▽

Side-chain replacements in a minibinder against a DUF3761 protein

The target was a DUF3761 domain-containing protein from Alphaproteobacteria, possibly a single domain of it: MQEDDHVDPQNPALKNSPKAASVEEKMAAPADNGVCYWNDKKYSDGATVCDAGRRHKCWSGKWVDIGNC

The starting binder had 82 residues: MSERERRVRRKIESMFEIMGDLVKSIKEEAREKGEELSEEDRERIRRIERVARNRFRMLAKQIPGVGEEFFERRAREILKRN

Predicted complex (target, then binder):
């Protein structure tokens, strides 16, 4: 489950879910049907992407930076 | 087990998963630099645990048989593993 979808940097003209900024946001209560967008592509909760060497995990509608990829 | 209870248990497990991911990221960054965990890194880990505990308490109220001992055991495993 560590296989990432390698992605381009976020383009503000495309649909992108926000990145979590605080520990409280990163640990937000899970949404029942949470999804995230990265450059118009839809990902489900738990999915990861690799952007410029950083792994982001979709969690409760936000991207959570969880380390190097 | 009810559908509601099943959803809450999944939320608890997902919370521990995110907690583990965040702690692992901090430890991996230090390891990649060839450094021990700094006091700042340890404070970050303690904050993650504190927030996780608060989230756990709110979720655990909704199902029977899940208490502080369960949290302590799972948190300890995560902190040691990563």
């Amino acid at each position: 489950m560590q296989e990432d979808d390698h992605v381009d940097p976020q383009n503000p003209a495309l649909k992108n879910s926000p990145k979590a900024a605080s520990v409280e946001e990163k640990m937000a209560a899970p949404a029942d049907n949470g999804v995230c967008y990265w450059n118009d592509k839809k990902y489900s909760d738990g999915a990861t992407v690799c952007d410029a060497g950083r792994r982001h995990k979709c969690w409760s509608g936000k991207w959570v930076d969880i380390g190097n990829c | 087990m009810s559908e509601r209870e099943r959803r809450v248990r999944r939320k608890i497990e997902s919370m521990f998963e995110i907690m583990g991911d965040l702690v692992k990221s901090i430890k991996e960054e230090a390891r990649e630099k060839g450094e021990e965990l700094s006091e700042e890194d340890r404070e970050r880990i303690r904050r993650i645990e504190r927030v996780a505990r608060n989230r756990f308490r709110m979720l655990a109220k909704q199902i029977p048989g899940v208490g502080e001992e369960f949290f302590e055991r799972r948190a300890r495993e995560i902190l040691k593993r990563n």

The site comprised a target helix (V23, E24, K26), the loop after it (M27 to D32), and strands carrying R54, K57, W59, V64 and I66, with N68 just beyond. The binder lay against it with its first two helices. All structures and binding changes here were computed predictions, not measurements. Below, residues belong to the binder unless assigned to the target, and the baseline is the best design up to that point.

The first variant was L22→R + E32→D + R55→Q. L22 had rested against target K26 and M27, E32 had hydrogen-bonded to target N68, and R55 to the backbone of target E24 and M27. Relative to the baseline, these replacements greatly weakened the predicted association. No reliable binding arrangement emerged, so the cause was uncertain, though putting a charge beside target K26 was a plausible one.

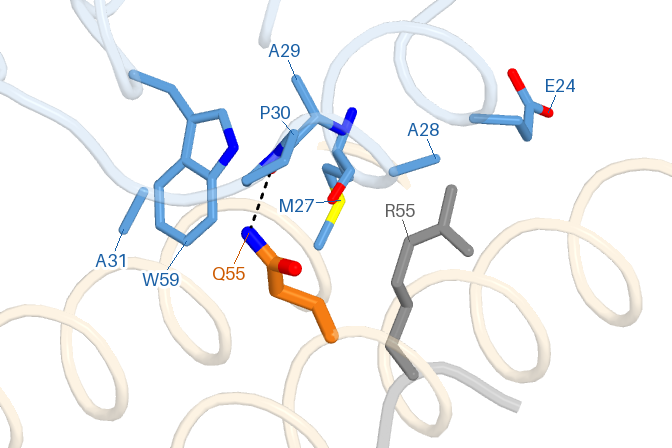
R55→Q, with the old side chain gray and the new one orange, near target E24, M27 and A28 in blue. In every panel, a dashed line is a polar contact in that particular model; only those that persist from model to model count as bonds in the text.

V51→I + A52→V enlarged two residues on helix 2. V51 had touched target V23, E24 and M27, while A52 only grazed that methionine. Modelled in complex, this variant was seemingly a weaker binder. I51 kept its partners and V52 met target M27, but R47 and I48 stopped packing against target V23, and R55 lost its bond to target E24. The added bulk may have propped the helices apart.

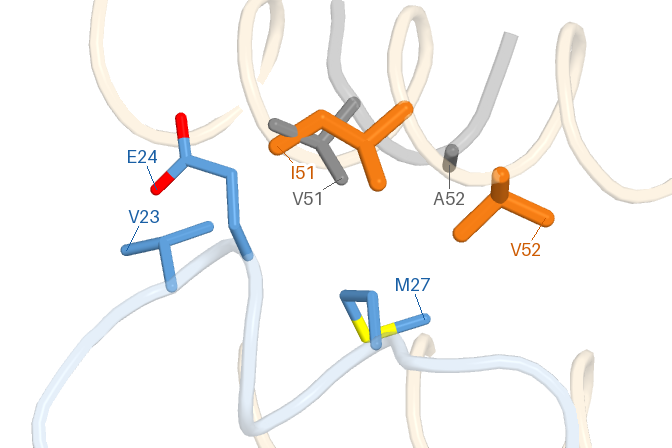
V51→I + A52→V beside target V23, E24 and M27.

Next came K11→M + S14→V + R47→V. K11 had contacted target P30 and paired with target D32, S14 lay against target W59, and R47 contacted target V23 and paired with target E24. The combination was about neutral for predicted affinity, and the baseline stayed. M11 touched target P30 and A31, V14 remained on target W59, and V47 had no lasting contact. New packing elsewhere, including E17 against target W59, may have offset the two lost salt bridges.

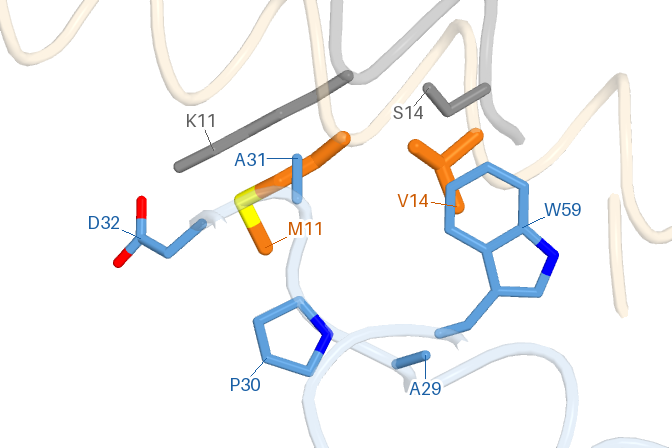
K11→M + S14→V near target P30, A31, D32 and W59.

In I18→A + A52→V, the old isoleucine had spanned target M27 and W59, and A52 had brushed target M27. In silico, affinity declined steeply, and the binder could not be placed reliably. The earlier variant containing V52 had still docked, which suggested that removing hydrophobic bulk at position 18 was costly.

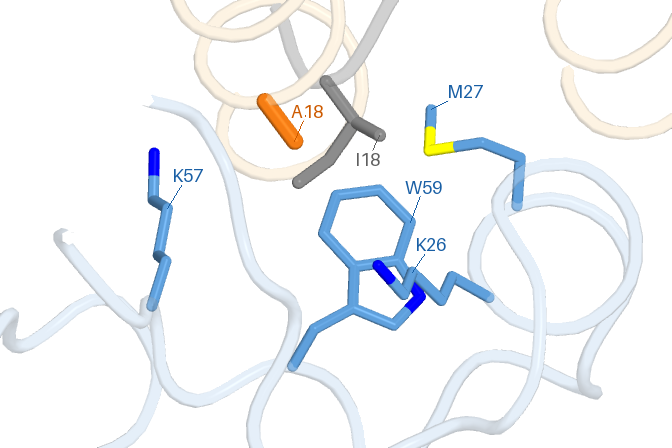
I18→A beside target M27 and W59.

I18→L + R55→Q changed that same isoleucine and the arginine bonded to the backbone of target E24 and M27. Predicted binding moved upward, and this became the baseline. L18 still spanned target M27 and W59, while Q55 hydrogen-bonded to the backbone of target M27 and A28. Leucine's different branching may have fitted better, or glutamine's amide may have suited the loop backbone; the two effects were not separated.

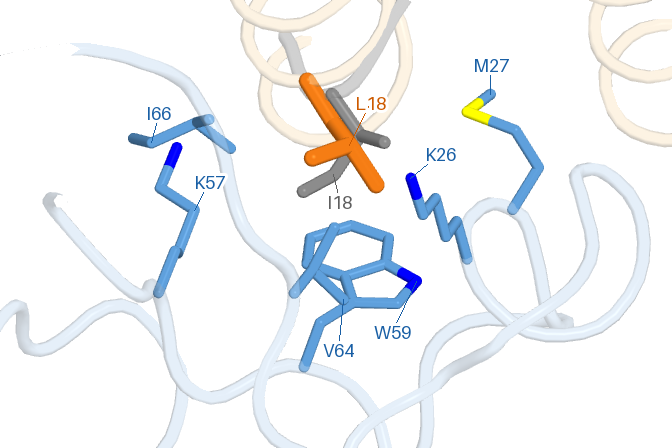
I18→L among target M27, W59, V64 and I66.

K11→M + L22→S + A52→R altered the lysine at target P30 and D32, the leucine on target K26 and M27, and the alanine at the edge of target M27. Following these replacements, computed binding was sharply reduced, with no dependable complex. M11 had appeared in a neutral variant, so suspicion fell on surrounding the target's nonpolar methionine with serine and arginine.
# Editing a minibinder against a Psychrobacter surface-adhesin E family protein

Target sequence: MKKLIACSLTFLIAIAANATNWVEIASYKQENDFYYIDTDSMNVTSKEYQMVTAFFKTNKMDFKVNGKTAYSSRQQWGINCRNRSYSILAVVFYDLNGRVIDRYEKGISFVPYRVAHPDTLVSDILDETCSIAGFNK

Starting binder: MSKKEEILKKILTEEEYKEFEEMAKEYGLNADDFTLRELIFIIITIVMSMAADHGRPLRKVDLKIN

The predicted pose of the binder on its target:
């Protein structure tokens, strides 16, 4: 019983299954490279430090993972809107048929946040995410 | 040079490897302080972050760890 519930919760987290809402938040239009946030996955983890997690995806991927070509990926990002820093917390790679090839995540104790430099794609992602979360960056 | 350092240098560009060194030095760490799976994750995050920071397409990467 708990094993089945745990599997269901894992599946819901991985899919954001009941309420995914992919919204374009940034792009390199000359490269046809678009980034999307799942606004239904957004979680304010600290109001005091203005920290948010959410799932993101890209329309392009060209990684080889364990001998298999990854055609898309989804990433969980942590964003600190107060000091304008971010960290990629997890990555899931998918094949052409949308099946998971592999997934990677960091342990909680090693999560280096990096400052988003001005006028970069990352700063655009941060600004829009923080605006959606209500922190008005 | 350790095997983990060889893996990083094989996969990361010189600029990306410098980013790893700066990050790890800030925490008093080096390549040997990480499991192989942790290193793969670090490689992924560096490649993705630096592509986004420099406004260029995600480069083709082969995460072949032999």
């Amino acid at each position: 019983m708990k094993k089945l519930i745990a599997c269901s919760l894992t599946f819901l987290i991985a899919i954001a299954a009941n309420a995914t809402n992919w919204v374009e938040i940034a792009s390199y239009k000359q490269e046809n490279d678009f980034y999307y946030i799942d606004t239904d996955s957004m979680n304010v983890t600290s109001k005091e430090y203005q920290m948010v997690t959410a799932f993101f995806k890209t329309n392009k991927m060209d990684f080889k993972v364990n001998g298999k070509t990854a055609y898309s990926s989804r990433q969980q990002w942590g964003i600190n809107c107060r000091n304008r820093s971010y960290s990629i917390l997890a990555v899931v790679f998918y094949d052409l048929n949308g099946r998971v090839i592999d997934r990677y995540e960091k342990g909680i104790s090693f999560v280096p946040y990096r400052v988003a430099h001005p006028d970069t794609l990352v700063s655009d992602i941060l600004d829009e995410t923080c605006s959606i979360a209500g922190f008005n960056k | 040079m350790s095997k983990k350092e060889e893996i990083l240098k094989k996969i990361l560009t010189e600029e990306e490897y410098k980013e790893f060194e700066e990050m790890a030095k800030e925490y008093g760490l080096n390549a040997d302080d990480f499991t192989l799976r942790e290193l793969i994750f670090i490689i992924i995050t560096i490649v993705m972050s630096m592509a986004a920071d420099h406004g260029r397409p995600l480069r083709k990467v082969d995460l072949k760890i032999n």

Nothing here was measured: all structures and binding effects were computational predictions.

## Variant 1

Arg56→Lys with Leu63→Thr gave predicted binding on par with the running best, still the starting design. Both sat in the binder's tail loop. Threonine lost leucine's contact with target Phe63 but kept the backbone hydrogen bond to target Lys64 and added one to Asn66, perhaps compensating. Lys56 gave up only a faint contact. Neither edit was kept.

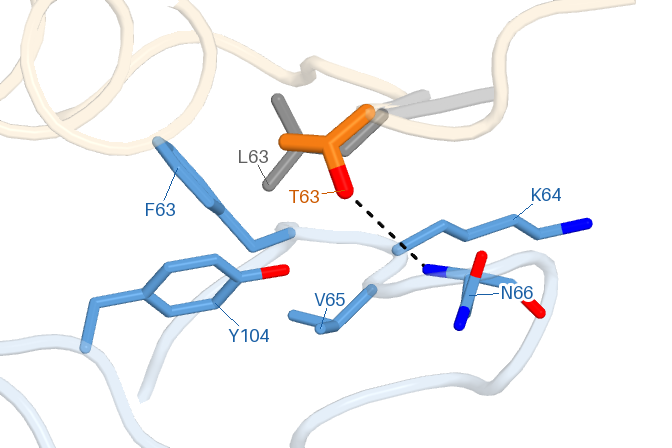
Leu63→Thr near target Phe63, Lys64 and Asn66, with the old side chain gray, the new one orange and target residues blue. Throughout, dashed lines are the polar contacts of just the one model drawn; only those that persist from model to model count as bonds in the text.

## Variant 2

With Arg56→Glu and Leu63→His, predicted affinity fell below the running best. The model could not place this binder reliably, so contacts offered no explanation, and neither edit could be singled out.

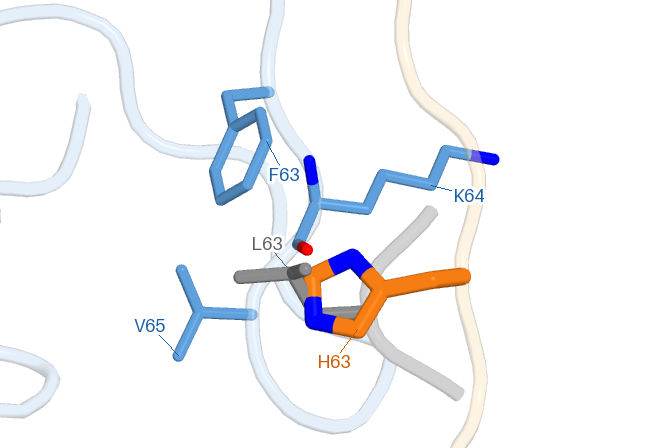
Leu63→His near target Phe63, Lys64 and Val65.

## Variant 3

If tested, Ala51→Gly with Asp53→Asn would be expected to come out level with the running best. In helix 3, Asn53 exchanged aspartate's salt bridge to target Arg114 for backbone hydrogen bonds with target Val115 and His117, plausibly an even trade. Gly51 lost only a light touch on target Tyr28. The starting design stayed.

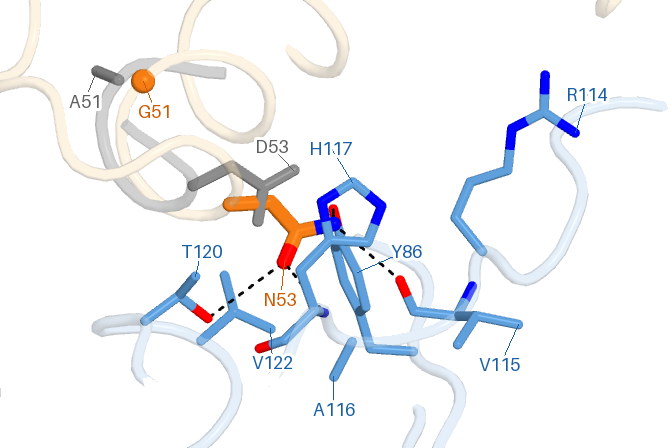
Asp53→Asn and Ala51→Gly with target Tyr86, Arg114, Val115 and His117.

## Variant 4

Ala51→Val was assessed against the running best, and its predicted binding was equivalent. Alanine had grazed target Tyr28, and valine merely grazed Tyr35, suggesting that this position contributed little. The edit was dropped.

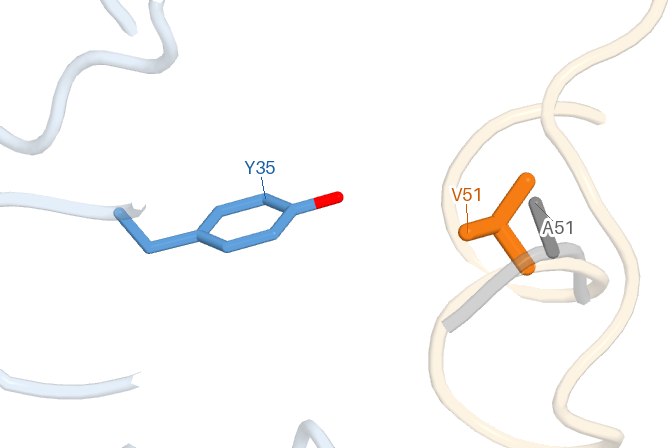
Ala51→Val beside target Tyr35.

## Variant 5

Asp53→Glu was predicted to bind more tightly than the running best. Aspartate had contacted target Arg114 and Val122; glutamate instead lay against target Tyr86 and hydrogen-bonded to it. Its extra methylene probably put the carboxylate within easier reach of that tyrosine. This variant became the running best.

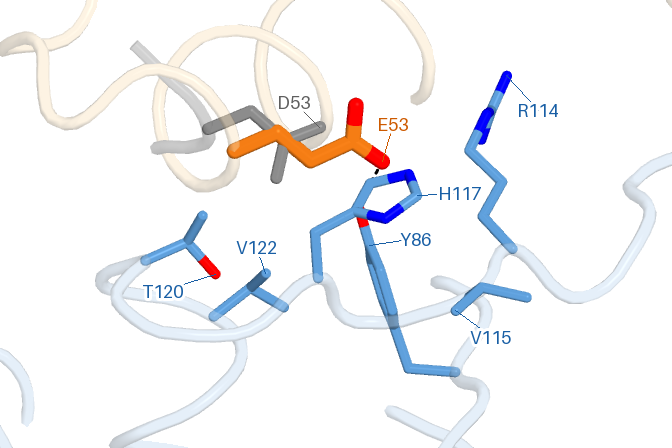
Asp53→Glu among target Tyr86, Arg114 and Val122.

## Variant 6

△

**Exercise directions:** Within the material, how many lines hold the string "minibinder"? Give the number by itself.

**Task solution:** 2